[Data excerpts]
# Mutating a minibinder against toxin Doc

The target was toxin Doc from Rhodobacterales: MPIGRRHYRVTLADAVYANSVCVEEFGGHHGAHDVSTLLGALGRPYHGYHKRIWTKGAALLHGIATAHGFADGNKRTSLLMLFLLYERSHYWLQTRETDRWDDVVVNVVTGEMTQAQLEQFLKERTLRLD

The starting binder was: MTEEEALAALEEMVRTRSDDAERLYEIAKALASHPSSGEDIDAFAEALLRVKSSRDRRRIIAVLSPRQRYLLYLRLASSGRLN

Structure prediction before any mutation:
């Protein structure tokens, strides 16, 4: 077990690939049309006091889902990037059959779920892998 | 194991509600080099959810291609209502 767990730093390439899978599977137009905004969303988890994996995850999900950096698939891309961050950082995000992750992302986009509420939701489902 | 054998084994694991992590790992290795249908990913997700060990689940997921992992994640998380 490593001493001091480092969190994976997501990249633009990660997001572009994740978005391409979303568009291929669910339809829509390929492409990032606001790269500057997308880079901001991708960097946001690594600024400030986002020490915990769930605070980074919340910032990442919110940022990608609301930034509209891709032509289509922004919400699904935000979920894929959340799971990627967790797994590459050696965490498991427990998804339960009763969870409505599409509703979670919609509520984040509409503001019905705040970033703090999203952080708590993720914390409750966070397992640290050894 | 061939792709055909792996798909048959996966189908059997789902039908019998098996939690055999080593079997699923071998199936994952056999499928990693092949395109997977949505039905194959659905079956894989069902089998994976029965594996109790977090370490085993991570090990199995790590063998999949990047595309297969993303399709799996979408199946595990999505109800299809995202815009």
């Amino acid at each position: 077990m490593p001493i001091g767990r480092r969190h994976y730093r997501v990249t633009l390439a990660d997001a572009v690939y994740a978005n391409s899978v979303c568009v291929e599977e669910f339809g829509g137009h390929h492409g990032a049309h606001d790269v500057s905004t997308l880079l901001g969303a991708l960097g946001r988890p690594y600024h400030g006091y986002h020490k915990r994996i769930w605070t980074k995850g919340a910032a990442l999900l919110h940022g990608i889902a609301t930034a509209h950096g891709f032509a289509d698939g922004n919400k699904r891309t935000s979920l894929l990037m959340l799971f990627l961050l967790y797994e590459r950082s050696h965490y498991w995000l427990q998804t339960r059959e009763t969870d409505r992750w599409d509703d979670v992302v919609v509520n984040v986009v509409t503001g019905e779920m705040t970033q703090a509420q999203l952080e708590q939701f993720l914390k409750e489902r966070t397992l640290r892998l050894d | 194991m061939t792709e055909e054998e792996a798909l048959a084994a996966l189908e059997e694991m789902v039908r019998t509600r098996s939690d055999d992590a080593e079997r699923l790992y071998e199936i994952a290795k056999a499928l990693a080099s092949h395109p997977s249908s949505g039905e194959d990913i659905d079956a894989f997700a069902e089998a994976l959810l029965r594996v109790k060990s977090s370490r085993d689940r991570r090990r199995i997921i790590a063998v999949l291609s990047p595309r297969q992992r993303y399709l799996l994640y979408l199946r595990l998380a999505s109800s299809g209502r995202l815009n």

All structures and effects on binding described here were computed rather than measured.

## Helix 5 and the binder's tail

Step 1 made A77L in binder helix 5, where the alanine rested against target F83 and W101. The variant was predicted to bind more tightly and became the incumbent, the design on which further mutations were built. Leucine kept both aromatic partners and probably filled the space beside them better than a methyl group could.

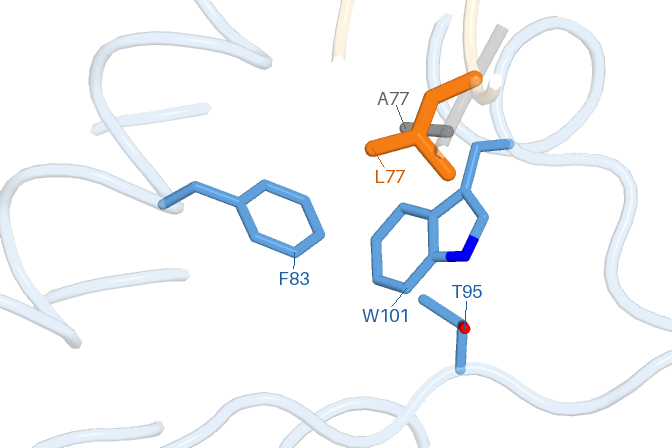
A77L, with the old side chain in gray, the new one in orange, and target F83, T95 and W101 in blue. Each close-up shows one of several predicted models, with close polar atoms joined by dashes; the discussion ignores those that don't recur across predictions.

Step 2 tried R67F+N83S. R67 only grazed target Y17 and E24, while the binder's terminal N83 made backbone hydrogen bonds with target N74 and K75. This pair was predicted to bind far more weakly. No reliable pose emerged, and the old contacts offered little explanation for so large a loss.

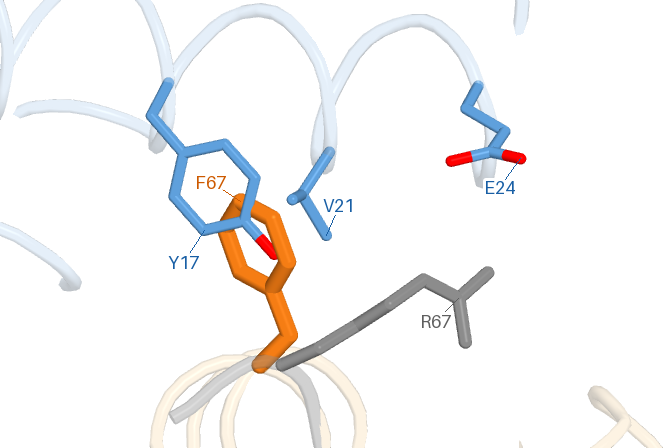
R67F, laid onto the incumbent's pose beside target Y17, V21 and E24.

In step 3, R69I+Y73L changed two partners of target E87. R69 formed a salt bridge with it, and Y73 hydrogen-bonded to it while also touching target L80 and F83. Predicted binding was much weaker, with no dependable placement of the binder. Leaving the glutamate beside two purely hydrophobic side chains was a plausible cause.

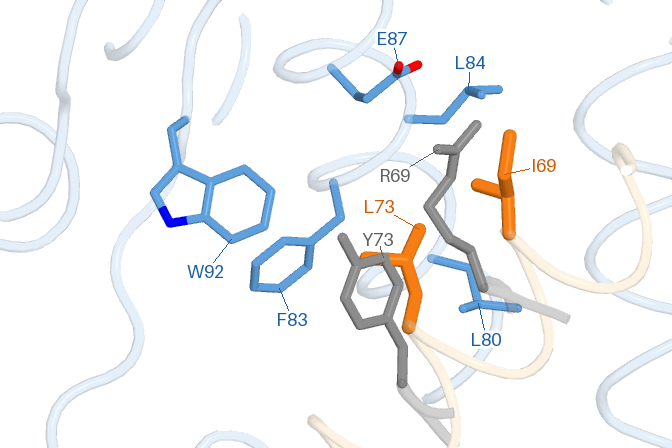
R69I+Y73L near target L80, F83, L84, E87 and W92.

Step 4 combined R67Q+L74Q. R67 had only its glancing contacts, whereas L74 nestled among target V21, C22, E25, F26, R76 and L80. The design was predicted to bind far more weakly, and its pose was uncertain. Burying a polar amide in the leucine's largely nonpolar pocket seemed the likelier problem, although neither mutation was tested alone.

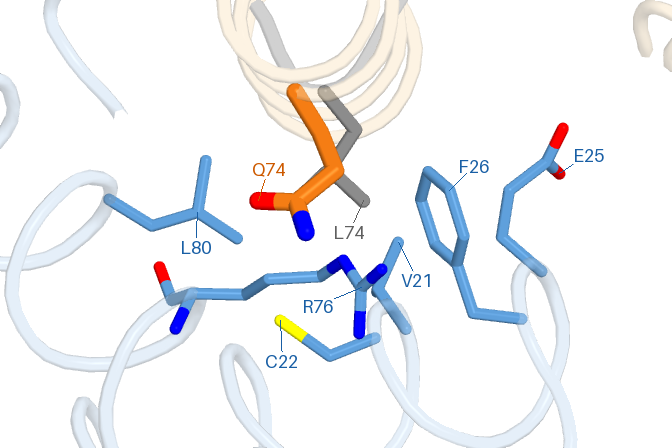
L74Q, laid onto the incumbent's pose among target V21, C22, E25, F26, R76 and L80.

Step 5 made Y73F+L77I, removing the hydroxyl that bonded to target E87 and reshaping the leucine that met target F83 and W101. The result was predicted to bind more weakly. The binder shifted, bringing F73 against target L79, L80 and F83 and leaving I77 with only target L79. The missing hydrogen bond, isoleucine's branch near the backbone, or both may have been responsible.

--

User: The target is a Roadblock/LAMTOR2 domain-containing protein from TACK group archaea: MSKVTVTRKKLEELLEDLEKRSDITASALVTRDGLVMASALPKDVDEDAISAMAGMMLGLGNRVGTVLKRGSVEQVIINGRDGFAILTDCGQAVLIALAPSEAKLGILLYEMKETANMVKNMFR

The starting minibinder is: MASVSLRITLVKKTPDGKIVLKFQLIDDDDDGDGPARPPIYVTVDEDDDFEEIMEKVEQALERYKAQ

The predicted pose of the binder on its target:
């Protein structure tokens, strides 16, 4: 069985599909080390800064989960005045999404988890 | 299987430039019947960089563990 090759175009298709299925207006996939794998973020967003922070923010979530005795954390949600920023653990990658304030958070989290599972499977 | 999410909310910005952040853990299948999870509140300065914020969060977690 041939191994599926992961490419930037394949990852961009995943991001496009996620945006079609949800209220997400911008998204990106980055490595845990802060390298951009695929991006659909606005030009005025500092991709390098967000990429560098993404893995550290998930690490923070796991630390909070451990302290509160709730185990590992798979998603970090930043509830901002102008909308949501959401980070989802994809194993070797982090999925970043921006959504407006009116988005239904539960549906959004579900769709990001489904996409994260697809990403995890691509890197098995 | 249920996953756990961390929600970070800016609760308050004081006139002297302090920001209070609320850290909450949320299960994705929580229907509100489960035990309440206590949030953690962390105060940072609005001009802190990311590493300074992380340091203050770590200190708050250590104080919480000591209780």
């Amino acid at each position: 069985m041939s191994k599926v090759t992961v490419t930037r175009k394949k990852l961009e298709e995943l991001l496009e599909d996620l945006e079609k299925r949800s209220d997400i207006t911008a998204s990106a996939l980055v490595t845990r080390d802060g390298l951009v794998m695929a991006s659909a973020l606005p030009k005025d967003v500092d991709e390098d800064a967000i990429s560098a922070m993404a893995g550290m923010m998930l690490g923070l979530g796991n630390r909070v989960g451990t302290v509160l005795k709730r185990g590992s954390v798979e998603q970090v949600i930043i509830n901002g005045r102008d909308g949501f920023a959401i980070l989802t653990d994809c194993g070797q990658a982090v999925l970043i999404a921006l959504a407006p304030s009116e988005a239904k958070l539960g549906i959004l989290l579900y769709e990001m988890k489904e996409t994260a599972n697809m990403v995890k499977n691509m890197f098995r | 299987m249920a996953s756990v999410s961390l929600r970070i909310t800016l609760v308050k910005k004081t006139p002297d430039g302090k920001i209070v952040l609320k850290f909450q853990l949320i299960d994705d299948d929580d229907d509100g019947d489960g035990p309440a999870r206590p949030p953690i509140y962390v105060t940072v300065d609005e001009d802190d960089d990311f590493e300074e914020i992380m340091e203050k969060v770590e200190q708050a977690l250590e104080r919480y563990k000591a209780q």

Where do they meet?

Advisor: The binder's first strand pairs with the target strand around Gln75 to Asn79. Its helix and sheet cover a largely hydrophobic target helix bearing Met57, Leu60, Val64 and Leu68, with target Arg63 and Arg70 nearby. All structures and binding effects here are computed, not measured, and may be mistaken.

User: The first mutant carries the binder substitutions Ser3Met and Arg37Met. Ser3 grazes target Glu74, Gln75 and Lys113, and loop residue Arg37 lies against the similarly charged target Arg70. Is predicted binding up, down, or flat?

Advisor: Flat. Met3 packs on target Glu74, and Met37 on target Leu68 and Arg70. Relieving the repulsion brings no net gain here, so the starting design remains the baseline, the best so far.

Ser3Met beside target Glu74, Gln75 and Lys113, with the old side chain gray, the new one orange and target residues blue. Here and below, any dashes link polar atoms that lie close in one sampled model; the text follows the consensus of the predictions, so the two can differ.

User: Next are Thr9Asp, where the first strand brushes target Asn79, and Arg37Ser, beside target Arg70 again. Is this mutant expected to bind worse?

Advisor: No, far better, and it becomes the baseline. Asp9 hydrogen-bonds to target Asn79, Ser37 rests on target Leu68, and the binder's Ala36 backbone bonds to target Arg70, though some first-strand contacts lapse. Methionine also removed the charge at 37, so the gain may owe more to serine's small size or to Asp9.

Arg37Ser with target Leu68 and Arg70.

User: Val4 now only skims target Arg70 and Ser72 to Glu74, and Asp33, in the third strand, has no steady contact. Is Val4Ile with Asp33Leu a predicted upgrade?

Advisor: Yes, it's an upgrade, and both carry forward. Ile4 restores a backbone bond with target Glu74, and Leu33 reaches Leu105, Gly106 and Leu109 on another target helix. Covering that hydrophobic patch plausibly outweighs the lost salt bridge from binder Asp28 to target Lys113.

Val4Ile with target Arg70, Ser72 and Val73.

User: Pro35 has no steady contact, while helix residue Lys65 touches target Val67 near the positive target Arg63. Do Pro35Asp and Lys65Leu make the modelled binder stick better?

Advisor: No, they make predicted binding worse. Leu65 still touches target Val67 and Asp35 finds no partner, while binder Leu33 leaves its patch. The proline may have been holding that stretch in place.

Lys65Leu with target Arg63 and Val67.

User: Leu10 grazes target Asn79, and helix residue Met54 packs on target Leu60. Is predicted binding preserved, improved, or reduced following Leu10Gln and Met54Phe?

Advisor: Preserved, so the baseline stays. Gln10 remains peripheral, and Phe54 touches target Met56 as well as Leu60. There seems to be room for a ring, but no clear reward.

* Assigned task *
In the entries above, which lines hold the string "onto"? Report all of them.

* Answer space *
R67F, laid onto the incumbent's pose beside target Y17, V21 and E24.
L74Q, laid onto the incumbent's pose among target V21, C22, E25, F26, R76 and L80.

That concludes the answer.